[YOUR ASSIGNMENT] For each line below that holds the word "with", make a copy.

*** SUPPLIED DATA Section Begins ***

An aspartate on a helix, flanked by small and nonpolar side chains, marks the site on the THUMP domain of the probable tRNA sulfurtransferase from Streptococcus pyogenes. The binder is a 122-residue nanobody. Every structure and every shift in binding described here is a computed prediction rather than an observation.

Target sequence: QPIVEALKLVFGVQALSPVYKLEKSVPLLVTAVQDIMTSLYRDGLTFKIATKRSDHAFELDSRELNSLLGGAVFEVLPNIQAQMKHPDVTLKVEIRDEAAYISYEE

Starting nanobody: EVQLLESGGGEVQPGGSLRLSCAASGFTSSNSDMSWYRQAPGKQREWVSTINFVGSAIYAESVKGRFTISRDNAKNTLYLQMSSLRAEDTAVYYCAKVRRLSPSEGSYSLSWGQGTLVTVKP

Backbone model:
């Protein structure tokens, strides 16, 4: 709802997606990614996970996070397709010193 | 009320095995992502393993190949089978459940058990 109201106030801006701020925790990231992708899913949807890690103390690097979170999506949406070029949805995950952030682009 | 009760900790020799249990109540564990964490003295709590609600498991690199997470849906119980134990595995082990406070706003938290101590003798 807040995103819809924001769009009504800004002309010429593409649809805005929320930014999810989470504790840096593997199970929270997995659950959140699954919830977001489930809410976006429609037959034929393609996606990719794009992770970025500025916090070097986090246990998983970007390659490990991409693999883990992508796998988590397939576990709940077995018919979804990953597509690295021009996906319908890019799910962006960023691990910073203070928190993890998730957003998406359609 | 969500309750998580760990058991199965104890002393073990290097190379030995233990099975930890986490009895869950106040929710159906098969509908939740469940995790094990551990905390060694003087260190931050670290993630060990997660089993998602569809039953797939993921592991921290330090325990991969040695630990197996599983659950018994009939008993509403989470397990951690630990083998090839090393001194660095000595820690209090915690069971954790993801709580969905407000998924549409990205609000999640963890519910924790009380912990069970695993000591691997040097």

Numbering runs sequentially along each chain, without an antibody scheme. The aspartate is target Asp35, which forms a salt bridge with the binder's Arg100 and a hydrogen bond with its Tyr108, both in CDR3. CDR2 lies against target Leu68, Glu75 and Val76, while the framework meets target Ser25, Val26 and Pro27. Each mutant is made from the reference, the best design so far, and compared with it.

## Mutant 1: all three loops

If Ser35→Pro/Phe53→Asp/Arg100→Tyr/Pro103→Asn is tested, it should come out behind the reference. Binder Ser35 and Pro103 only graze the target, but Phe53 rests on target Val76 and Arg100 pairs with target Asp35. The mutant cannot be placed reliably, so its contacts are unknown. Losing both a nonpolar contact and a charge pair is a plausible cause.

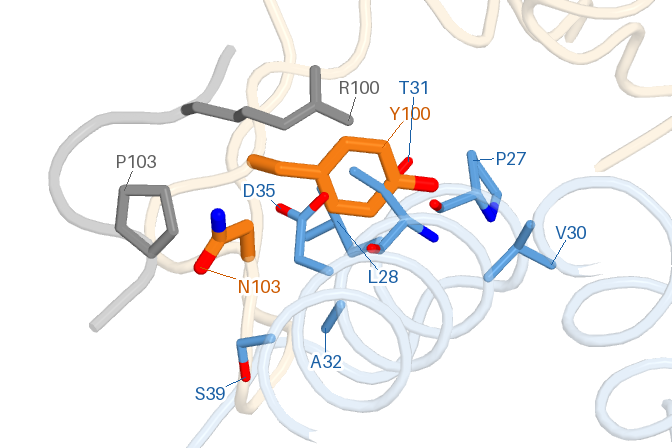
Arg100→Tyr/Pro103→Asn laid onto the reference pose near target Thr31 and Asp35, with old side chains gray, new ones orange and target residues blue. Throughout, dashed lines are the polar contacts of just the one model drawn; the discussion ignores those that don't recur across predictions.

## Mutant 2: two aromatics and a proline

*** SUPPLIED DATA Section Ends ***

[THE COMPLETED TASK]
Numbering runs sequentially along each chain, without an antibody scheme. The aspartate is target Asp35, which forms a salt bridge with the binder's Arg100 and a hydrogen bond with its Tyr108, both in CDR3. CDR2 lies against target Leu68, Glu75 and Val76, while the framework meets target Ser25, Val26 and Pro27. Each mutant is made from the reference, the best design so far, and compared with it.
If Ser35→Pro/Phe53→Asp/Arg100→Tyr/Pro103→Asn is tested, it should come out behind the reference. Binder Ser35 and Pro103 only graze the target, but Phe53 rests on target Val76 and Arg100 pairs with target Asp35. The mutant cannot be placed reliably, so its contacts are unknown. Losing both a nonpolar contact and a charge pair is a plausible cause.
Arg100→Tyr/Pro103→Asn laid onto the reference pose near target Thr31 and Asp35, with old side chains gray, new ones orange and target residues blue. Throughout, dashed lines are the polar contacts of just the one model drawn; the discussion ignores those that don't recur across predictions.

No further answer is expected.